I am a living testimony to what the drug war has done to us. It has perverted our Criminal Justice system, helped to make the public suspicious of law enforcment, and caused us more human civil rights abuses than we care to think about. It is being perpetuated by greedy people that don't want to work hard for a living. Why go after dangerous criminals that can get you killed when you can pick on some poor wheelchair bound soul for smoking some grass? That pervailing attitude needs to change. We cannot truly live in a free society when such a significant portion of it is criminalized for what is essentially no different than someone that drinks a glass or three of wine every evening.

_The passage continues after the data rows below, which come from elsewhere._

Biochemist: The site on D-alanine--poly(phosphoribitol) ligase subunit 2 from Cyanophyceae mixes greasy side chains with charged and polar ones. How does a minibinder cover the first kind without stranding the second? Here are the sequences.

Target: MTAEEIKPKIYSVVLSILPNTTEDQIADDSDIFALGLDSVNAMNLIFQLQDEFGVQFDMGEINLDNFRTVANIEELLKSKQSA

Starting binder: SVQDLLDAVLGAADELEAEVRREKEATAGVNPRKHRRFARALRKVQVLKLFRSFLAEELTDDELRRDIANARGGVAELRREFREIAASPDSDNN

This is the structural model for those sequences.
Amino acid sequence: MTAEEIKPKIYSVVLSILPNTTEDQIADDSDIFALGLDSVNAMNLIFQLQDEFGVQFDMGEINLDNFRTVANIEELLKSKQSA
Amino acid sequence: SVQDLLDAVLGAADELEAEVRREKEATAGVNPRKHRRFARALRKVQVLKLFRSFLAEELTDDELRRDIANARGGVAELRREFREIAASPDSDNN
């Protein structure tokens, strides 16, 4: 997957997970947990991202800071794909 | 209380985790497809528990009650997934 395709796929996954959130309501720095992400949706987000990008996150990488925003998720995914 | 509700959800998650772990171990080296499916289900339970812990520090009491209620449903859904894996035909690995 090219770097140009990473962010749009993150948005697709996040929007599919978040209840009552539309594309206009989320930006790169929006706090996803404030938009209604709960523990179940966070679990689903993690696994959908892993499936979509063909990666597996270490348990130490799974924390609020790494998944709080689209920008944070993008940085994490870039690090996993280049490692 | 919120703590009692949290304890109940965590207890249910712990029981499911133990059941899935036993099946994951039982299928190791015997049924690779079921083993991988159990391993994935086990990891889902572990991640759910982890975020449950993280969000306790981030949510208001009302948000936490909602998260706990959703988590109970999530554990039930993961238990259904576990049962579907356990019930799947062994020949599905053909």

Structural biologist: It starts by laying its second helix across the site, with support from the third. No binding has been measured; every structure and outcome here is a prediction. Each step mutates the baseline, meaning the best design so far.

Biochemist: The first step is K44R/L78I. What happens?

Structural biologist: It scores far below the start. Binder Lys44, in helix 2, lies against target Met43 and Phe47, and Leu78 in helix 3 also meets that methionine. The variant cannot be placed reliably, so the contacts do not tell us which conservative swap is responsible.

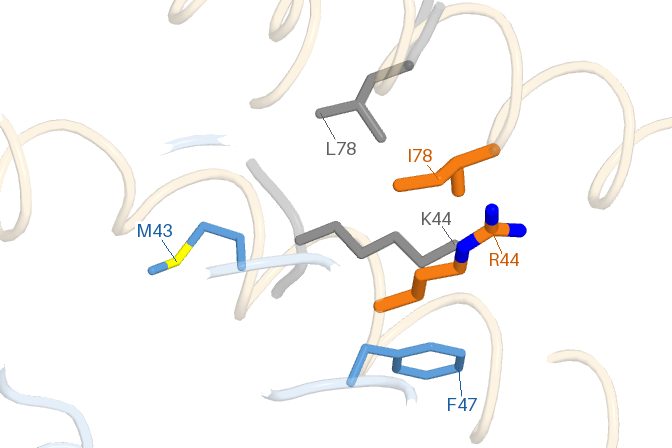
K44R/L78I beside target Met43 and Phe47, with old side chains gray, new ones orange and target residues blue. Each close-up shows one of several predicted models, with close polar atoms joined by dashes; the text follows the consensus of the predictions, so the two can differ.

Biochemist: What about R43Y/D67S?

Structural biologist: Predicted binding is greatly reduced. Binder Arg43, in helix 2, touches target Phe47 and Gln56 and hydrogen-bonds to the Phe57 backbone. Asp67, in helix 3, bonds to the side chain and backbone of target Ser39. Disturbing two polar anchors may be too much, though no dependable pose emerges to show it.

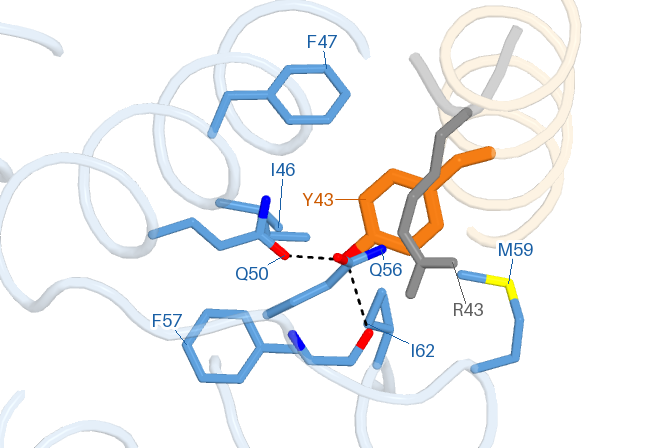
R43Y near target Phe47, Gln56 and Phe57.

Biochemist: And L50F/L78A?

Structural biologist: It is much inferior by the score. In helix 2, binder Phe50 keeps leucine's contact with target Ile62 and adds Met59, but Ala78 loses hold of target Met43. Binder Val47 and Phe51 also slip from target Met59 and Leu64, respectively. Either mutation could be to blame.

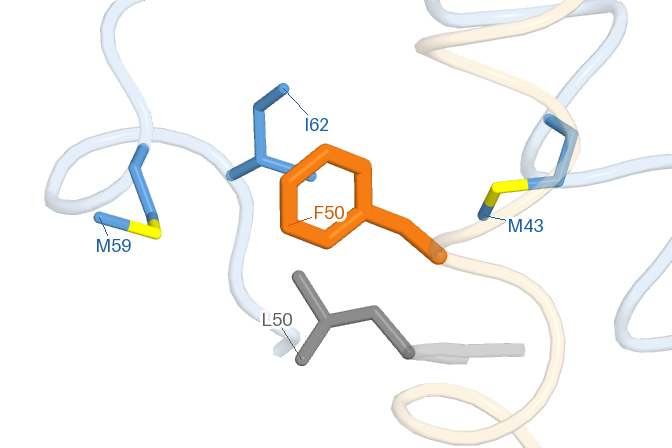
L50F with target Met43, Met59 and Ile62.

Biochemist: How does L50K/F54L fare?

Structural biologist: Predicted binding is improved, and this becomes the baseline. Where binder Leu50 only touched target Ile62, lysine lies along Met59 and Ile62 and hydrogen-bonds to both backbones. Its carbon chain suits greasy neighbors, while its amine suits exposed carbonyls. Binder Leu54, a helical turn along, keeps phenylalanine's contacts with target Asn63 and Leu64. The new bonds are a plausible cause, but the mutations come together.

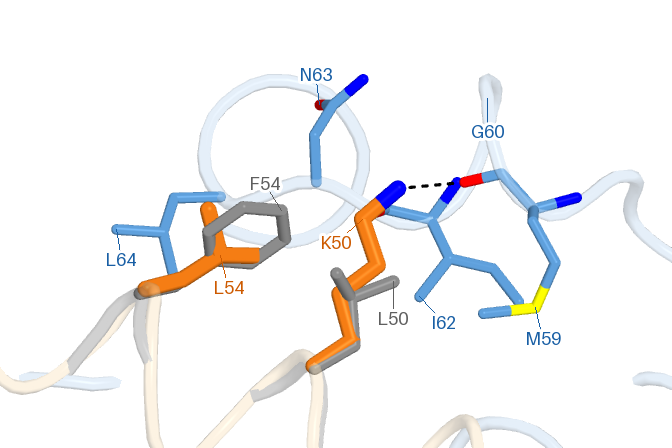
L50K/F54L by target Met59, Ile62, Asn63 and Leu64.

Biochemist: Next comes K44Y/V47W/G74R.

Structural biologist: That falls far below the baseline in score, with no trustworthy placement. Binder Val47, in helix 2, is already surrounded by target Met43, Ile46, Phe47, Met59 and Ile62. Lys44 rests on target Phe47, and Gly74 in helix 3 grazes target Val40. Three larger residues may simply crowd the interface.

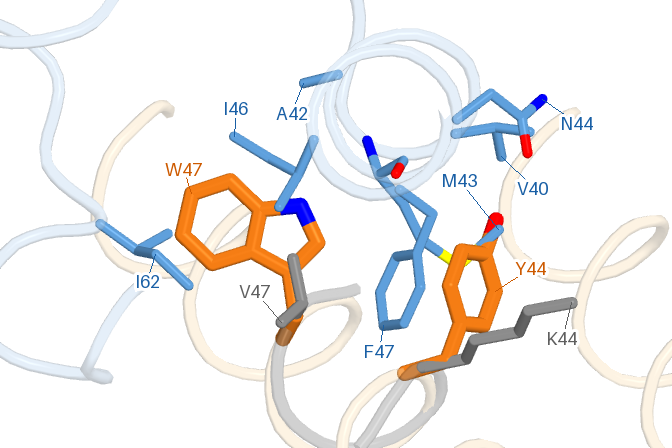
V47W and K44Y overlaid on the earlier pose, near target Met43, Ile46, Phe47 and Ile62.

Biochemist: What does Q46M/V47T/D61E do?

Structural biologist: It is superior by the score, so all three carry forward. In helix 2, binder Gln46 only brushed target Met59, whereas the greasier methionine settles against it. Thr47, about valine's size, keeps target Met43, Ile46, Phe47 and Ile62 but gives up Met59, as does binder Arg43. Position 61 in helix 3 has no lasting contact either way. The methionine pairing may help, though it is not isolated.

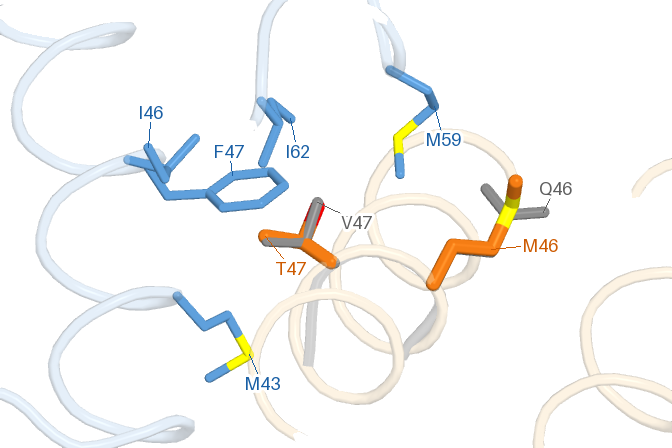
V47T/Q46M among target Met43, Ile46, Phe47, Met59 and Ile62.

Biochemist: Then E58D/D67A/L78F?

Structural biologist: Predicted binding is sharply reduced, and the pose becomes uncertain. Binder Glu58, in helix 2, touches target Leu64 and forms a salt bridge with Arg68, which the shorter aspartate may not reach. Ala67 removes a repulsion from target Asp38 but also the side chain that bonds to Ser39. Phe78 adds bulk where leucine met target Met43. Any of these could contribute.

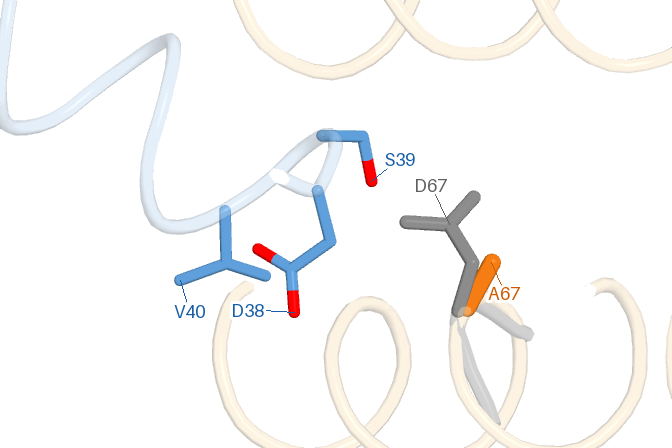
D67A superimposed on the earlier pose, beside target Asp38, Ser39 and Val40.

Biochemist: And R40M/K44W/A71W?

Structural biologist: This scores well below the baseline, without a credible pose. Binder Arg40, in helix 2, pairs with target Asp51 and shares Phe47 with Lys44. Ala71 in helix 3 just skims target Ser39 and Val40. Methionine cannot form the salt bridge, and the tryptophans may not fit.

And we certainly can no longer afford to let such a huge cash crop go to the criminal gangs anymore. Legalizing it puts the benefits of the marijuana industry into our hands, not theirs. Right now, Washington State is suffering from a 1.5 Billion dollar deficit in it's budget. A significant portion of that money could easily be received by a similar thing happening here as well. There are over 630,000 marijuana users in Washington State as of 2007, with about half of them being regular users. That's alot of potential revenue going down the drain. And excise tax on the marijuana being grown, as well as a sales tax on the consumer end of it, would generate alot of revenue this state desperately needs right now. It would create jobs, from people involved in the growing of it, to the distribution side. Those jobs would allow more people to be tax paying citizens, keeping our economy growing. We would save millions of dollars every year in law enforcement costs. Who would you rather be locked up, the guy that got busted with 60 bucks worth of pot, or a serial rapist? Why are there violent, level 3 sex offenders out on the street, when we have jail beds taken by that guy with marijuana? I totally get it if you don't like pot, I myself do not care for cigarettes and alcohol all that much. I would most definetely rather be stoned than drunk. But I respect your choice to be a beer swilling, gun toting redneck, if you can respect my choice to be a stoned, peaceful, no gun having libertarian.